Therrien's nomination for commissioner alarmed privacy experts and civil liberties groups for a number of reasons. The process was opaque, and the government actually ignored its own selection committee's recommendation. Therrien has also previously given legal advice to Canada's spy agencies, leaving him open to potential conflicts of interest. He has no history of working as an advocate for privacy rights, instead working in national security. To boot, the appointment schedule left no acting Privacy Commissioner to officially testify on the government's C-13 lawful access bill, a piece of legislation that's been widely criticized as damaging to Canadians' privacy.
Yesterday, Therrien sided with pretty much everyone except Justice Minister Peter MacKay, telling MPs that C-13 should be split in two, with one law covering cyberbullying and another law covering the other 70-odd pages that expand warrantless police surveillance powers.
Therrien said: "I think I would agree in the end that there needs to be more transparency and I would agree with the Canadian Bar Association that the bill should be divided," with the troublesome lawful-access provisions coming under independent review.

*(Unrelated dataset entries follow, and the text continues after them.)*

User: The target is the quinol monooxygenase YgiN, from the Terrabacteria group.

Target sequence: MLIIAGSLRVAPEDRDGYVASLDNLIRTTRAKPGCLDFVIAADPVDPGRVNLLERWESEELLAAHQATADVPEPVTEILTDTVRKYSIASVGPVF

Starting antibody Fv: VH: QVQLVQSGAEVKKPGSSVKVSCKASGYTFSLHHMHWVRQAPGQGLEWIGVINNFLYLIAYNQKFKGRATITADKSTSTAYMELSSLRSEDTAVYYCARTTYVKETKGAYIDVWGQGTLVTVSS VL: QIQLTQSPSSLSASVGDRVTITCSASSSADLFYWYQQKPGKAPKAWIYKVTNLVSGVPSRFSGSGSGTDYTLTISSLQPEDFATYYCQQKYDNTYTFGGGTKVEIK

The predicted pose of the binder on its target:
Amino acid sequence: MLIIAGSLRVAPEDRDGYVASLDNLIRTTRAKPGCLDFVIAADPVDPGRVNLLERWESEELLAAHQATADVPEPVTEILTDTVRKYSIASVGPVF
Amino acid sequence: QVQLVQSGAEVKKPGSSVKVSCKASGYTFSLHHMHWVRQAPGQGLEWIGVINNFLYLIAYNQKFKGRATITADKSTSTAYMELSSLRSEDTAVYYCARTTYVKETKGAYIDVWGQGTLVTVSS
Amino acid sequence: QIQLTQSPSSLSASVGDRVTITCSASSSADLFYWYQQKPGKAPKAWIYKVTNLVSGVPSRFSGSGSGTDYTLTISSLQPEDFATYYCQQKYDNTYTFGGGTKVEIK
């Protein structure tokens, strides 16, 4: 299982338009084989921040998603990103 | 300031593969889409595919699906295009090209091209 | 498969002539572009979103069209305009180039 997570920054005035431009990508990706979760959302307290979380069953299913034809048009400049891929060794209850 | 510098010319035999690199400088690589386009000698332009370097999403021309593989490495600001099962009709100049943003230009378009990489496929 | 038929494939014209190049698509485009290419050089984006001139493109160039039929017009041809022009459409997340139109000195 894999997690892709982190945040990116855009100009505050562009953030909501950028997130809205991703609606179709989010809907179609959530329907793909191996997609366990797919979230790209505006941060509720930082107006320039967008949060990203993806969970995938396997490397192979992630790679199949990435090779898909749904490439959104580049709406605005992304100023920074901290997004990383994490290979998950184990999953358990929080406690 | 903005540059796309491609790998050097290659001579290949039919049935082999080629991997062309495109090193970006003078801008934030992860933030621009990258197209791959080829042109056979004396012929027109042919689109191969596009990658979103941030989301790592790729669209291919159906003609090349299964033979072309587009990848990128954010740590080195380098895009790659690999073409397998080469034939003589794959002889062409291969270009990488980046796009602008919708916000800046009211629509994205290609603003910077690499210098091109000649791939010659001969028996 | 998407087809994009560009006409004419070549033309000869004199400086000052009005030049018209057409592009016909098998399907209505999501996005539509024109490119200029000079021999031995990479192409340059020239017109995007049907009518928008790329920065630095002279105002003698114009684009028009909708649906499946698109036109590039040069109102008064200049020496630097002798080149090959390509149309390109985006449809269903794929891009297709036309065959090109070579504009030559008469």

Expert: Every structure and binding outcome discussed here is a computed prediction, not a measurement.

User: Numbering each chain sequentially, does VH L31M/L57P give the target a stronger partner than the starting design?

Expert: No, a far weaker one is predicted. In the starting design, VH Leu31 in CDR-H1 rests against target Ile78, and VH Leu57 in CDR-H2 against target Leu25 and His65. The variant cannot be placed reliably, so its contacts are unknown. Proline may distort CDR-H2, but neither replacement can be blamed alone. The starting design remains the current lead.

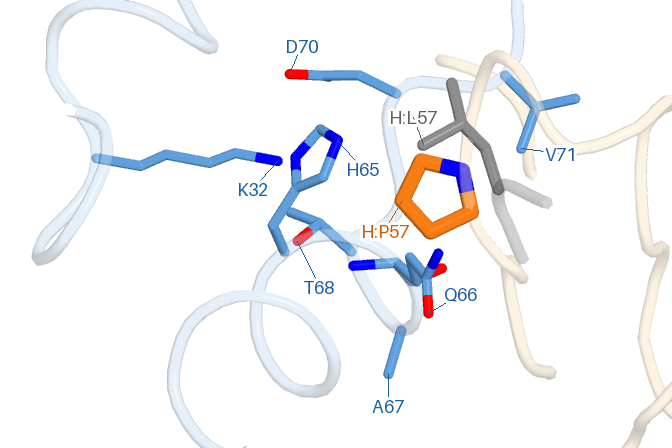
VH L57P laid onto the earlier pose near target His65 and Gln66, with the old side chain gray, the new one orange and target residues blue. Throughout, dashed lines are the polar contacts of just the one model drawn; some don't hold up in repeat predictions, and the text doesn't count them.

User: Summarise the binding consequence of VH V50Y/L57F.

The Harper government has a long history of conflict with officials who cause trouble with facts, figures, evidence, and inquiry, so it was easy to dismiss this latest appointment as a manoeuvre to nip any kind of that opposition in the bud. As David Murakami Wood, a Canada Research Chair in Surveillance Studies at Queen's University told me via email:
"They have systematically rubbished or removed any ombudsmen who have criticised them or even just produced factual research which contradicts what they say (like Statistics Canada). The former Privacy Commissioner was a human rights lawyer with a record of standing up for people. Harper's nominee is a career government lawyer with a record of standing up for the government."
But with yesterday's hour-long testimony, Therrien attempted to establish himself as a centrist, measured defender of liberty and security, telling MPs "I hope to demonstrate my impartiality through my actions," would "champion" privacy rights, and would be loyal to Parliament alone.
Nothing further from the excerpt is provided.